Why? Just because the other guys weren’t driving? You’re still basically queuing up to get a free meal. It’s just as humiliating now as it was then – and don’t think it’s too different in the UK
What happened here is that the definitions have changed. The old middle-class is now “rich”, whereas the old “poor” are now “middle-class”. You had a guy in the 1960s who, as stated above, owned a house and a car and had a stable blue-collar job. He was married and he had 2-3 children in his 30s. He was middle-class. Well, you now look at a guy who can’t afford to buy a house/flat. He might be a virgin in his 30s. But because he makes something over the “average” wage (and I believe I explained why that’s a lie), he’s now considered middle-class. He can’t afford the base of the pyramid, but he’s “middle-class”. Is he?

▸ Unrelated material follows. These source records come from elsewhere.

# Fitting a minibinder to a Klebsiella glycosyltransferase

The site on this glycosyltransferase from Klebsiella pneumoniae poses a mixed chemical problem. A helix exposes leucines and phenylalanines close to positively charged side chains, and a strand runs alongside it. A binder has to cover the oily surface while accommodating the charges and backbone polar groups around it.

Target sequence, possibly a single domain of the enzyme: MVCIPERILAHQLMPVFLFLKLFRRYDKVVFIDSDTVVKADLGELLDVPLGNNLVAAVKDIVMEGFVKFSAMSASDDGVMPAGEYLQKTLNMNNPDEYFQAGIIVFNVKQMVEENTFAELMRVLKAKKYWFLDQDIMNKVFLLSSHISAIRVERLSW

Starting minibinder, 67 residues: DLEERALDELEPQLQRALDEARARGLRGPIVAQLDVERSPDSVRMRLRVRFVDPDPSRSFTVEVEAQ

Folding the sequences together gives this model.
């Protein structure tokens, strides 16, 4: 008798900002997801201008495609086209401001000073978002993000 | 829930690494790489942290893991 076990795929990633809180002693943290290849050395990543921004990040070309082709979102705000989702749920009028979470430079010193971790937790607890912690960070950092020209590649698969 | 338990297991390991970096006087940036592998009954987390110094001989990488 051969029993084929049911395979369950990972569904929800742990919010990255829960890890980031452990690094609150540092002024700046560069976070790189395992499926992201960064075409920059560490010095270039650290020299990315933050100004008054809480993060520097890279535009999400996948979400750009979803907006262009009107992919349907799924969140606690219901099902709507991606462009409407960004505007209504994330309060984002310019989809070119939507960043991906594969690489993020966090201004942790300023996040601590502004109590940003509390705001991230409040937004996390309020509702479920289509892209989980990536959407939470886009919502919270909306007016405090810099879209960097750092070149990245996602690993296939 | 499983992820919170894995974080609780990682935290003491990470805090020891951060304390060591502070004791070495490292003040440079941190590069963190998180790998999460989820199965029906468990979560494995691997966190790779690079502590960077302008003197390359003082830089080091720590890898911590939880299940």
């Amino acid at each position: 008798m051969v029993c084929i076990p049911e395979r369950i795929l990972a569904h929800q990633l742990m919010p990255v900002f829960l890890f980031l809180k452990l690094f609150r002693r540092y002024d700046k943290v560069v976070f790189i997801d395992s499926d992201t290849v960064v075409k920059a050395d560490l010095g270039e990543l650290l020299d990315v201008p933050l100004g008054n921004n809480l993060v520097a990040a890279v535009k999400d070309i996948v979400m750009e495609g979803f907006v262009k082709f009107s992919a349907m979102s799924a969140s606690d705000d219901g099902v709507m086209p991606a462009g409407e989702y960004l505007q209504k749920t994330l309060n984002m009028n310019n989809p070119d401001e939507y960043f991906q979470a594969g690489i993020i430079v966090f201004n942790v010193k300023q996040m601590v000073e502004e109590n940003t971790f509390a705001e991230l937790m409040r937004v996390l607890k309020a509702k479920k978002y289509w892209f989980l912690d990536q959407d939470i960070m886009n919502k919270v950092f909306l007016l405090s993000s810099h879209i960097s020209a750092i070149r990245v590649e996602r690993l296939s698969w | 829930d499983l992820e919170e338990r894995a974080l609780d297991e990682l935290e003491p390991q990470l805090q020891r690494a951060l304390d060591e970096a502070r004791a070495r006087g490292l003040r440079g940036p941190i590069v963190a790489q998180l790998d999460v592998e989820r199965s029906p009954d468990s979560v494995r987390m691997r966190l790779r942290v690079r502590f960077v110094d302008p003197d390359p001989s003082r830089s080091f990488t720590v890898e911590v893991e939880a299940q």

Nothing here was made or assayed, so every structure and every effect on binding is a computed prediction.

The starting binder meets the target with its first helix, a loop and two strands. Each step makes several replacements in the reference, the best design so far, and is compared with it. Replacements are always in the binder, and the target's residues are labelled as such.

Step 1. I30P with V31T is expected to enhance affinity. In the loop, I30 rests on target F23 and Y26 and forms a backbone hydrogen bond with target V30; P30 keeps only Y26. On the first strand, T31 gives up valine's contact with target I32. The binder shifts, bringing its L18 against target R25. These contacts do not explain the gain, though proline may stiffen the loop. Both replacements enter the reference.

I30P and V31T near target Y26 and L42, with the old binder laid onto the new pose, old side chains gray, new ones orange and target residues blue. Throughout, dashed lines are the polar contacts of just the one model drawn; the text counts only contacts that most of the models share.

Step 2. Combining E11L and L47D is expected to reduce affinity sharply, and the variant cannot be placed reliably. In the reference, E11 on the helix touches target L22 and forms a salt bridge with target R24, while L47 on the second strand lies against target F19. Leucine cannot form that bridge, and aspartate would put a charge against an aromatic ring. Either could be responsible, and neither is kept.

There’s one thing that should also be underlined here. You’ll note that I’m referring to home ownership here and one could ask “but what’s wrong with renting?”. The answer to that is..nothing. Nothing’s wrong with renting, as long as it’s safe/stable/affordable. But it isn’t – not anymore. Take the UK – it used to be that you could rent from your local authority (as in, the house was owned by the local authority). For a long time, this was the norm – and renting was cheap. This had an effect on home ownership rates – because nobody actually NEEDED to buy. In order to understand that, we need to once again check the Parliament records:
Based on returns from the Stockton-on-Tees borough council, at April 1984 the average weekly rent per council dwelling was £13.90. The council made a rate fund contribution to its housing revenue account of £1,571 in 1983–84 and has estimated that there will be no rate fund contribution, nor will there be a HRA surplus, in 1984–85. As to main housing subsidy—housing benefit involves no income to the council—the authority had no entitlement in 1983–84 or 1984–85.
(see the average disposable income in 1984 to get an idea of what that meant)
Now let’s take a look at the current situation:
But you need to understand the problem here.
People didn’t need to own a house in the 1960s-1970s here, in the UK. They could rent a council house and, as you can see above, it was CHEAP. As such, there was no reason to buy one – buying it would mean that you’d be the one in charge of repairs, you’d need to pay to get something fixed, as opposed to simply contacting the council and asking them to fix things for you (since they were the “landlord”).
Renting WAS a perfectly valid choice. Cheap, safe, stable. This is why people are able to parrot half-truths, such as “well, home ownership rates in the UK weren’t that much higher in the 60s and 70s” for example. This is true, but the reason for that is that people were CHOOSING to rent. They could’ve bought, but owning a house was seen as a liability instead of an asset – so they chose to rent.
That, however, is no longer the case. Very few people CHOOSE to rent nowadays – usually for mobility reasons. People nowadays rent because they can’t afford to buy; it’s not uncommon for them to spend 50% of their income on rent these days. That’s something you need to keep in mind when looking at home ownership rates, because statistics can be deceiving. We went from “I’ll rent because it’s cheaper that buying and someone else is going to cover repairs etc” to “I’m renting because I can’t afford to buy”.
If I managed to convince you, you owe me $300.
PS For $300 more, I’ll also tell you how we got here and why there’s no (peaceful) way out.